Nobody hurt me, Branch. I did it to myself.
The jagged scar across her neck was unlike anything he’d ever seen. At least not on a person still walking the earth. The moment he’d dragged her from that damn cave and into the open, it’d stared back at him. Crystallizing a deep need to destroy anyone and anything that’d had a hand in marring her perfect skin. He hadn’t trusted himself to get near her, afraid all that rage would burn her if he got too close. So he’d set himself up on the opposite side of camp, to protect her, but he’d only managed to feed the hollowness in his chest to the point he couldn’t breathe.

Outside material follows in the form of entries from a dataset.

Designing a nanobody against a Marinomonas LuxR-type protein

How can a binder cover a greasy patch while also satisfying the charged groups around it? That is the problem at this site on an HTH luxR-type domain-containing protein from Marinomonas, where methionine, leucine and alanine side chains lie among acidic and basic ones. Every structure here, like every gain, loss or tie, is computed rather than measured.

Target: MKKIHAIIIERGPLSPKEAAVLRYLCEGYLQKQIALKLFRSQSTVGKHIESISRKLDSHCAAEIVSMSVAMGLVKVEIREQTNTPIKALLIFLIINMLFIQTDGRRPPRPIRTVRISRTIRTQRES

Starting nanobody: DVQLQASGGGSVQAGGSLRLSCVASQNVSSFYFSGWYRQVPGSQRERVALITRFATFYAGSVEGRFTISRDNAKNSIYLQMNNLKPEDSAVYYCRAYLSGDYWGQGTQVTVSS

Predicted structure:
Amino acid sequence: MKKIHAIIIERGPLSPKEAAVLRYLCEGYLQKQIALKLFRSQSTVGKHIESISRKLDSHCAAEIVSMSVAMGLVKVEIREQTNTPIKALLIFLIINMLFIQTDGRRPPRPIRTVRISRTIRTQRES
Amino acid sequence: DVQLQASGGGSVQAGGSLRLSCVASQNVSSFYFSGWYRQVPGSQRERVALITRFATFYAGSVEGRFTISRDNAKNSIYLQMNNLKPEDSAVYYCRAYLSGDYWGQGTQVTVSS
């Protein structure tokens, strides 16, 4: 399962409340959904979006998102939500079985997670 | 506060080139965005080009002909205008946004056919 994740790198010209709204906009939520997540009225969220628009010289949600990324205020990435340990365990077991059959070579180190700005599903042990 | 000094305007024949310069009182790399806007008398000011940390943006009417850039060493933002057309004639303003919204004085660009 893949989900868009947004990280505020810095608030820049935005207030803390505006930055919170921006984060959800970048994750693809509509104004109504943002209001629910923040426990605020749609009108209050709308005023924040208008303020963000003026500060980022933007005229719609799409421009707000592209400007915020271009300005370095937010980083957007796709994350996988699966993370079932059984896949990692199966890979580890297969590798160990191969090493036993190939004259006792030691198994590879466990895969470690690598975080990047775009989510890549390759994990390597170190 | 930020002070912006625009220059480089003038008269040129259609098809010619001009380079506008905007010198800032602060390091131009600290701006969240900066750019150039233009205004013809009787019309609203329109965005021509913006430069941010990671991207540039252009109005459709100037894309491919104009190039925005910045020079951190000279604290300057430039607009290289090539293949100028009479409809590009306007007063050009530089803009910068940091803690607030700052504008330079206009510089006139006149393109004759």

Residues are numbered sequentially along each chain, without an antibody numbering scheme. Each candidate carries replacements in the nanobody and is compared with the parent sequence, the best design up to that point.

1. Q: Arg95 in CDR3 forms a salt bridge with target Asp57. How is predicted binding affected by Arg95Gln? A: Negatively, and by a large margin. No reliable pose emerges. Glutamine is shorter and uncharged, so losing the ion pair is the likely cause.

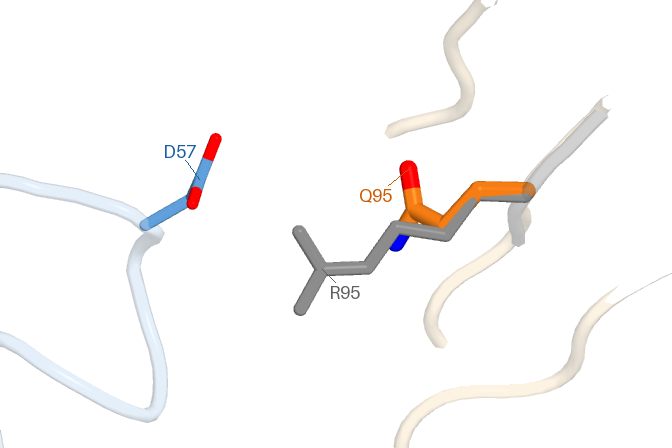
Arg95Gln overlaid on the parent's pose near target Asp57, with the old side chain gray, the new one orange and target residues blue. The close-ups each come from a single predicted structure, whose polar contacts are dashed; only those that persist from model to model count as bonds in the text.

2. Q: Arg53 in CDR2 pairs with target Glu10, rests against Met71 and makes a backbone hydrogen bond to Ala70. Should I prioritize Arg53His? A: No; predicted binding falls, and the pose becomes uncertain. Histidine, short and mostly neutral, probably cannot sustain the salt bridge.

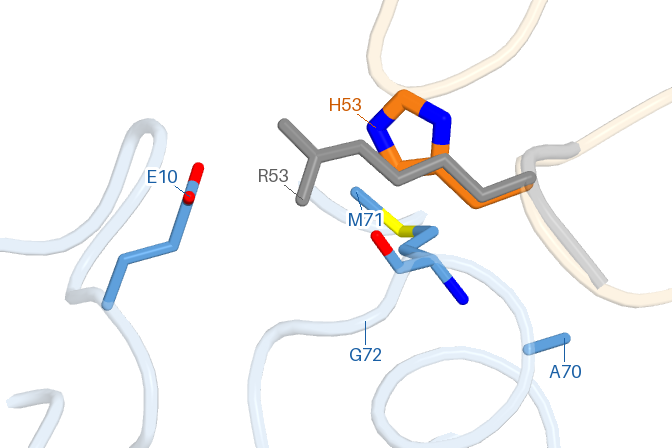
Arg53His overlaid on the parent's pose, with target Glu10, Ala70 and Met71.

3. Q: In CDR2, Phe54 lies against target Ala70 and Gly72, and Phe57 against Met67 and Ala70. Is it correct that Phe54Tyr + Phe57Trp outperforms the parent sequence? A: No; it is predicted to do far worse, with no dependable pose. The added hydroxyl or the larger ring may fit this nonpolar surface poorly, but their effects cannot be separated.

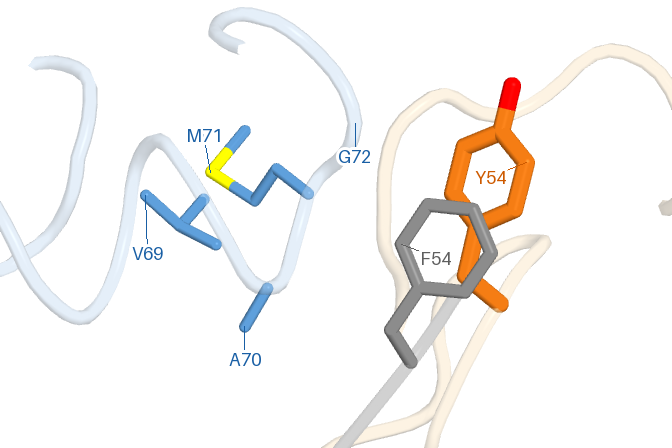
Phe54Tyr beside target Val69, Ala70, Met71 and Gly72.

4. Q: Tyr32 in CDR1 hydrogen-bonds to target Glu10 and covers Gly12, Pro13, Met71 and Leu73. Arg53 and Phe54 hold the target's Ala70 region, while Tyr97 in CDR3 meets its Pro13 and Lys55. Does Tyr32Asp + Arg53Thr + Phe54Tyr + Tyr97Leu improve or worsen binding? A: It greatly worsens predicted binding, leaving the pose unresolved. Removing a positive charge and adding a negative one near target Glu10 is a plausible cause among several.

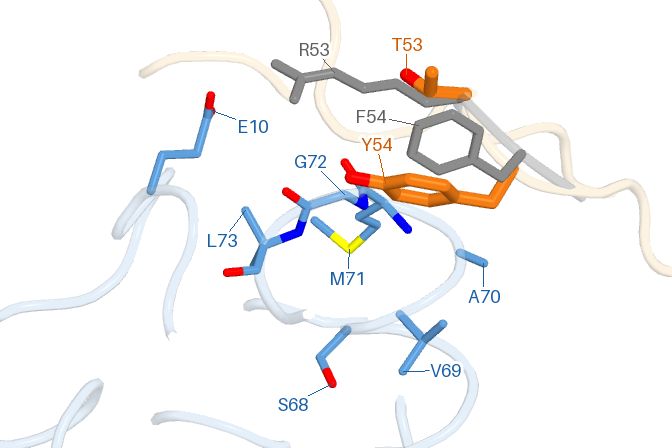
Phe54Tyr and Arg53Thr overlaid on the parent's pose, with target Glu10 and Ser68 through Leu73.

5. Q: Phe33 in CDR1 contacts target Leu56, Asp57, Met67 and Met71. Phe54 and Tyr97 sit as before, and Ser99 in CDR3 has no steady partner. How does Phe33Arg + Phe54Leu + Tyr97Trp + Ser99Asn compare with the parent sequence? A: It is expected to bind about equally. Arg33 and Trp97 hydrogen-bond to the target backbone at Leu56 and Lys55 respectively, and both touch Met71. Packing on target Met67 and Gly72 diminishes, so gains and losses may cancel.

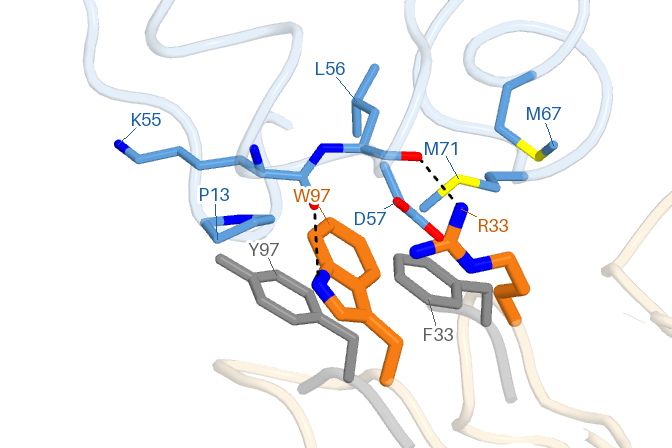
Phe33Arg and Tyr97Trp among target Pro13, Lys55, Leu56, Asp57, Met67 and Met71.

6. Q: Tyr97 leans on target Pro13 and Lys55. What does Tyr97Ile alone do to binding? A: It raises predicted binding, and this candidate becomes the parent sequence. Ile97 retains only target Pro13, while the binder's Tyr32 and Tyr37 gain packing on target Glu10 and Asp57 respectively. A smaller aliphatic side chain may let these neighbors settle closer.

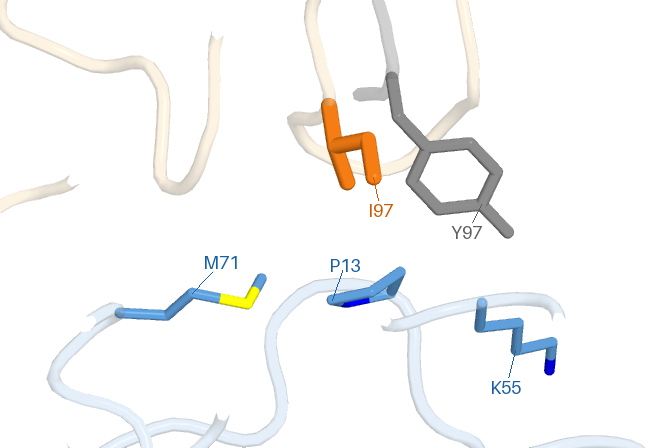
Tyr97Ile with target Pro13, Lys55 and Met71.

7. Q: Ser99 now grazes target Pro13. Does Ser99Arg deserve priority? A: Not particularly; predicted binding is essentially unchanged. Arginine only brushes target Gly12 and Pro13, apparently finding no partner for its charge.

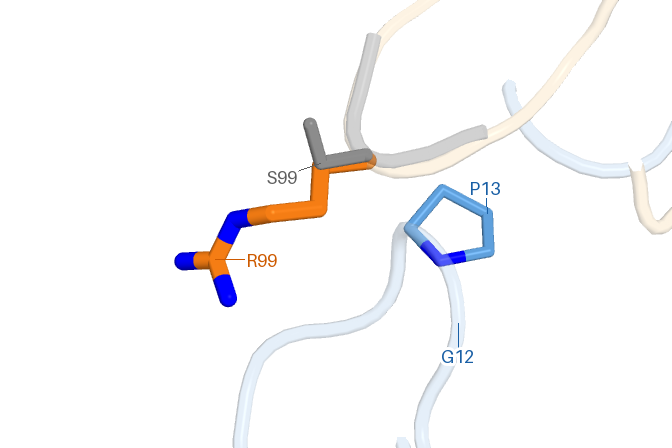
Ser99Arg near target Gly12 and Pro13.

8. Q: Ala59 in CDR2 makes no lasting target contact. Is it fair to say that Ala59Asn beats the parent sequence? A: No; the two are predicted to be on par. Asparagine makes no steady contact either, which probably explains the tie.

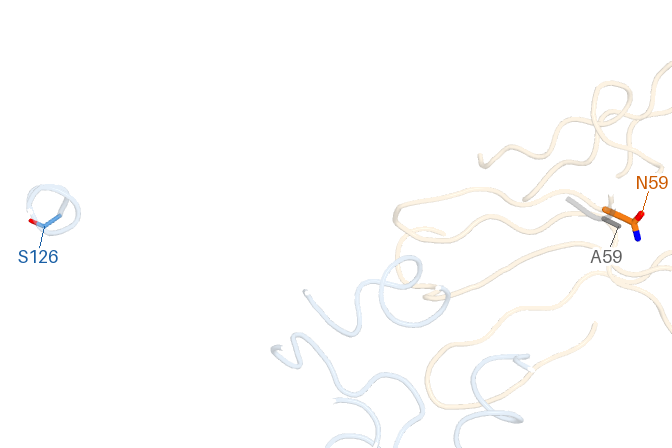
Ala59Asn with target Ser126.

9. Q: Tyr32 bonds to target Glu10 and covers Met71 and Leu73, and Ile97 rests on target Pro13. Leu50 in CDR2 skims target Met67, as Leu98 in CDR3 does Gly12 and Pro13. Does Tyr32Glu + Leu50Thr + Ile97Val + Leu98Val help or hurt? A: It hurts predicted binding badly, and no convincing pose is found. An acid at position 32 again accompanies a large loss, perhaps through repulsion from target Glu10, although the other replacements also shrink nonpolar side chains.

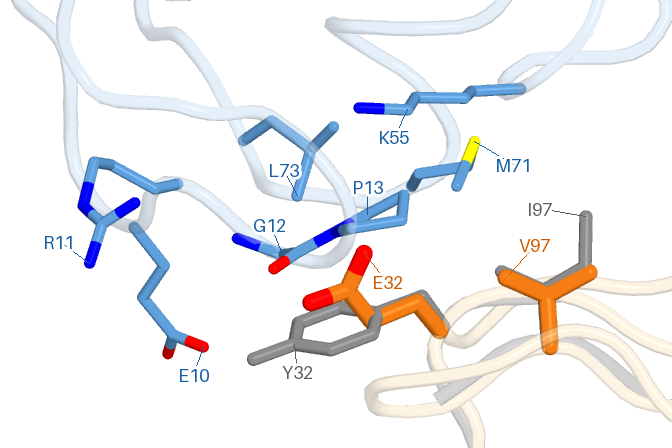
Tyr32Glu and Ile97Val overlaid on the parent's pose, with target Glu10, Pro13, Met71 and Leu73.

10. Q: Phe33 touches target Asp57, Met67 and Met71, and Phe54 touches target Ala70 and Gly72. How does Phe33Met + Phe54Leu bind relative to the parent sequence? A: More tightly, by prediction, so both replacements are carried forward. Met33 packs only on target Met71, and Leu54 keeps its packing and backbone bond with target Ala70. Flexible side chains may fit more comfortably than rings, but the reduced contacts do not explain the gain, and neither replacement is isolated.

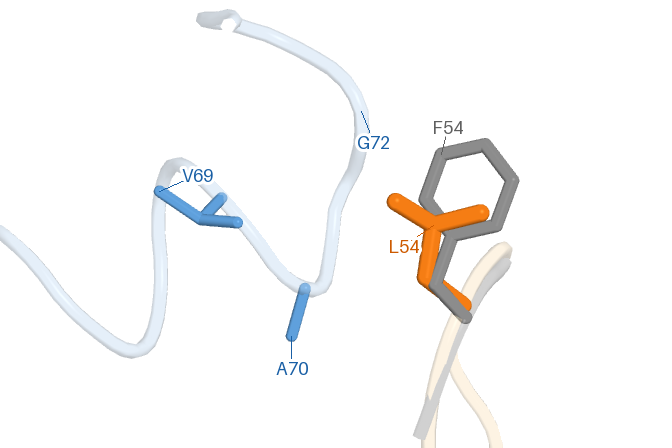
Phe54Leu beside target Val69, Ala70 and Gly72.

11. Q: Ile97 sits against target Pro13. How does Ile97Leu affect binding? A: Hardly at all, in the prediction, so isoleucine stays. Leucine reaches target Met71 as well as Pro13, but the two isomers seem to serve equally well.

Except there was no one to fight.
She’d done it to herself. Why? What could’ve possibly happened to convince her the only choice she had was death?
Branch pocketed the protein bar wrapper, not really tasting the ingredients. His senses had dulled in the time he’d been separated from Lila and had gone mute since she’d zippedherself inside the tent. Damn it. What he wouldn’t give to go back to pretending she didn’t exist. To shutting himself away from the rest of the world and avoiding this new rip in his heart that focused entirely on Lila’s well-being.
His skin prickled as temperatures dropped. Branch kept his attention on the mouth of the canyon, waiting for the next threat to make another move. The killer had escaped the cave. A quick search for the gun turned up empty.
And it was only a matter of time before his body failed him. He’d driven it to the edge too many times today. Surviving the landslide, searching for Lila, luring a mountain lion with jerky and then fighting off a killer. Worse, at some point, he’d come to accept he wouldn’t witness Lila’s smile ever again. That he’d lost her. The pinch in his chest had yet to get the message she was alive and breathing on the other side of the stretch of canvas between them. Some part of him was still back in that cave, seeing her unconscious. Unmoving.
Something had split open in him then. Pieces of the man he used to be had surfaced with all the rage, and hell, it scared him the lengths he would’ve gone to get one more second, one more death threat, with her.
Or do you only think you know her?The killer’s parting words had seared into his brain and refused to give him respite. They’d surged with every hyperaware glance in her direction, every move she’d made tonight, every word out of her mouth.